Adapun pemerintah sejak jauh-jauh hari telah mewajibkan PNS untuk tetap netral dalam penyelenggaraan Pemilu 2024. Ketentuan ini tertuang dalam Surat Keputusan Bersama (SKB) nomor 2 Tahun 2022 tentang Pedoman Pembinaan dan Pengawasan Netralitas Pegawai Aparatur Sipil Negara dalam Penyelenggaraan Pemilihan Umum dan Pemilihan Presiden.

Aturan Netralitas PNS

Dalam patokan netralitas PNS ini, terdapat beragam ketentuan, mulai dari larangan PNS like hingga comment di media sosial (medsos) Capres dan Cawapres, hingga larangan foto bareng Timses.

Sebagai contoh, dalam poin 2 patokan tersebut mengatur soal sosialisasi alias kampanye di media sosial alias online.
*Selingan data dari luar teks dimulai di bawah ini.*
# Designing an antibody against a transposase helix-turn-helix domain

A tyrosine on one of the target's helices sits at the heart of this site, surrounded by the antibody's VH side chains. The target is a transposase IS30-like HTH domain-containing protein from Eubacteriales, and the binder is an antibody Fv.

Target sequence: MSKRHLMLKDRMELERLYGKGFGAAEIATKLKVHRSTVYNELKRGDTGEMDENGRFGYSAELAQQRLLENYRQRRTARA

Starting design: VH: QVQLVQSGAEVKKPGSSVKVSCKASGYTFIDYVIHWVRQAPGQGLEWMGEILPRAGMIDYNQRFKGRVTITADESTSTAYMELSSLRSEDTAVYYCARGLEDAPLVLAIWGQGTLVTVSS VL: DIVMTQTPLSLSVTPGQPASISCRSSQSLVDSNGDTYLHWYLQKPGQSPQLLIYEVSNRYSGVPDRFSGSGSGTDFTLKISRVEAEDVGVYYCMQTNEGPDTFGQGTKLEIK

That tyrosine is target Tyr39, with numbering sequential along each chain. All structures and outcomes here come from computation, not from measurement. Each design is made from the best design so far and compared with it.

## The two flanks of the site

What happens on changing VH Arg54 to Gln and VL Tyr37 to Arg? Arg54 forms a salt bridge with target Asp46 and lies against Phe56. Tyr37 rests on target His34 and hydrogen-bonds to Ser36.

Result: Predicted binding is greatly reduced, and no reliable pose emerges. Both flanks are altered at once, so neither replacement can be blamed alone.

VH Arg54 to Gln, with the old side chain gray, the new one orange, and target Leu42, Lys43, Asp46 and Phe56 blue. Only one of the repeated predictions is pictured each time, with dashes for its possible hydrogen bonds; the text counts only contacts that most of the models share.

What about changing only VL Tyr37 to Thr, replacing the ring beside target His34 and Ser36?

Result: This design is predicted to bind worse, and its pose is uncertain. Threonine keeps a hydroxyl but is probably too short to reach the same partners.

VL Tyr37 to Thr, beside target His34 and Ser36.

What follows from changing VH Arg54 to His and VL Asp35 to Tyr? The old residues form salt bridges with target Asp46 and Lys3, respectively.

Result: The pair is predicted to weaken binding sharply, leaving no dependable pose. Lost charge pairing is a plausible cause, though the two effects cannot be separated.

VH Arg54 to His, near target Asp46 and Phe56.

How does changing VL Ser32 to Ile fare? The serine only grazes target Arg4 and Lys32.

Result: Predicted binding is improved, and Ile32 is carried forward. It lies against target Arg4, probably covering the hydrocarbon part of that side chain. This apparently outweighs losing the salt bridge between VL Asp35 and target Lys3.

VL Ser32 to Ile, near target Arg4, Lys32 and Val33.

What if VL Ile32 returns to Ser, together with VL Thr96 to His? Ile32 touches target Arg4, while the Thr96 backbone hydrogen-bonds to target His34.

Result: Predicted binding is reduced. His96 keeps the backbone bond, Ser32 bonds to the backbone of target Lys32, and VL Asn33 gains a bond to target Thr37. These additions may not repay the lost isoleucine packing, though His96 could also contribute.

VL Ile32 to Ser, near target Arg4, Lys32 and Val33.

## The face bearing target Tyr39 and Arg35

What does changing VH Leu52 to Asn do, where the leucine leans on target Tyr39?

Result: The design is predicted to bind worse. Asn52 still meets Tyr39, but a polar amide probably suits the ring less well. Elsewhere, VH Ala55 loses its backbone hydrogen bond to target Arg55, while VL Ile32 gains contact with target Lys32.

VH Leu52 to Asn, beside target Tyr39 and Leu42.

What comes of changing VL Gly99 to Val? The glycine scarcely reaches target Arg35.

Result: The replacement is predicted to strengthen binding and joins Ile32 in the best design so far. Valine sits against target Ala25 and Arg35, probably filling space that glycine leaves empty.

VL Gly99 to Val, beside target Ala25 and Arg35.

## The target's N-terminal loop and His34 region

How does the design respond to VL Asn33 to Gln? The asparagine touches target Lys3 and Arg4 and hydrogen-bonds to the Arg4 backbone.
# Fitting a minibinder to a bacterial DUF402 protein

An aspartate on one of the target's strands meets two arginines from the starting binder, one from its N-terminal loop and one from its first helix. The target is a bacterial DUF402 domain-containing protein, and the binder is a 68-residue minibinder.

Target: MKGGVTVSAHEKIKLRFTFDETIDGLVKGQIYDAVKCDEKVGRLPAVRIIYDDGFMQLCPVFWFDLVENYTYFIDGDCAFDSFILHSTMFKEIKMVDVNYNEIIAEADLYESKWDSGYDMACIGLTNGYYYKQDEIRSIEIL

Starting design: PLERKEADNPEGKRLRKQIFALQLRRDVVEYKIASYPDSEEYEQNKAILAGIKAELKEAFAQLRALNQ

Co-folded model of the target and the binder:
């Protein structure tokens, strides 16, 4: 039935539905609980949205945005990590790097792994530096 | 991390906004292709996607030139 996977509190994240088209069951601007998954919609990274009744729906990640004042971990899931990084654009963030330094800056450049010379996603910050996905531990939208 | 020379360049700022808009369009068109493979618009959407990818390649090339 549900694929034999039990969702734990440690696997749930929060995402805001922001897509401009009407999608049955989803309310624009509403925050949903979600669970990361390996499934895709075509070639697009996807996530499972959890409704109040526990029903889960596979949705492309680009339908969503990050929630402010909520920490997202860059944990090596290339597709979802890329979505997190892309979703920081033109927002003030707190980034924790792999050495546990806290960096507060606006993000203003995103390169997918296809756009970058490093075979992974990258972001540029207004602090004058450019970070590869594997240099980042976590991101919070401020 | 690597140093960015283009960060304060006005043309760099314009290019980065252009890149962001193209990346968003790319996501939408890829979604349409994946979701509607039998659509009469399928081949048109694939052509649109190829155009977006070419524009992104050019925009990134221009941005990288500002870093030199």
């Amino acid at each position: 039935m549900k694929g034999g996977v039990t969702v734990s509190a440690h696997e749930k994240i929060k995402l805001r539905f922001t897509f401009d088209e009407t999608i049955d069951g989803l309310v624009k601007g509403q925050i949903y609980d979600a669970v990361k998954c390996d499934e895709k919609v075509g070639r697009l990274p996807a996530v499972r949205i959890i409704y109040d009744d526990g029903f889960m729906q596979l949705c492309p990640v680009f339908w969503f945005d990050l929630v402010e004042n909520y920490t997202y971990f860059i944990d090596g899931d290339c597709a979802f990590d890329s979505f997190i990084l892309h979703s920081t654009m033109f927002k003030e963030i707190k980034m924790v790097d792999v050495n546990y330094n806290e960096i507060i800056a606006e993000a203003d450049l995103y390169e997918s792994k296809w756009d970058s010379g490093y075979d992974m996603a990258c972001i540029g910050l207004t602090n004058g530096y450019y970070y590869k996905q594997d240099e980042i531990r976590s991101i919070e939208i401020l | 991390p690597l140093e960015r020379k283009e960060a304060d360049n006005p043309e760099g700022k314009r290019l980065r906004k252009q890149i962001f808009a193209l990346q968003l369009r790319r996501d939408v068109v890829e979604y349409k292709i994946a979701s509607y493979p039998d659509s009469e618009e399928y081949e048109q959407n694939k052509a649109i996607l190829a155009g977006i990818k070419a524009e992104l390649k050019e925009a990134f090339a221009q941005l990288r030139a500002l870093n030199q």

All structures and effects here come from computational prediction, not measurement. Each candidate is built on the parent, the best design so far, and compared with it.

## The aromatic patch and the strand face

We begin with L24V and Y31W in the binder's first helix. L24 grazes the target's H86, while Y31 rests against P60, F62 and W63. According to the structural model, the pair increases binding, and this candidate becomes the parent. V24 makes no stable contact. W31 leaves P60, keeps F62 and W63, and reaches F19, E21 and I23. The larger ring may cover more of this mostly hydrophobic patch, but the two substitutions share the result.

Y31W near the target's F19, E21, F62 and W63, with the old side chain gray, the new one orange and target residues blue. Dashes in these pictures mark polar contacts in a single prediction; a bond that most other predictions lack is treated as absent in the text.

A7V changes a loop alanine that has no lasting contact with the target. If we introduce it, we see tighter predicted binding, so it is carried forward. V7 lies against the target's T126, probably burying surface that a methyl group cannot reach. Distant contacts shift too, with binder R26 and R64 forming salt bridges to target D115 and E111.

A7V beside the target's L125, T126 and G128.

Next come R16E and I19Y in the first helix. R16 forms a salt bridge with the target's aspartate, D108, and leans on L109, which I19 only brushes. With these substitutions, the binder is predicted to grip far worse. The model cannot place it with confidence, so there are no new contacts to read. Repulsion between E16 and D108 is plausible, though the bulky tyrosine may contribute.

"Sosialisasi/Kampanye Media Sosial/Online Bakal Calon (Presiden/Wakil Presiden/DPR/DPD/DPRD/Gubernur/Wakil Gubernur/Bupati/Wakil Bupati/Wali Kota/Wakil Wali Kota)," bunyi patokan poin 2.

Dalam poin 3 mengatur tentang ASN menghadiri deklarasi/kampanye pasangan bakal calon dan memberi tindakan alias support secara aktif. Selanjutnya, dalam poin 4 mengatur soal penggunaan akun medsos mengenai posting, comment, share, like maupun follow terhadap media sosial Capres dan Cawapres hingga peserta pemilu.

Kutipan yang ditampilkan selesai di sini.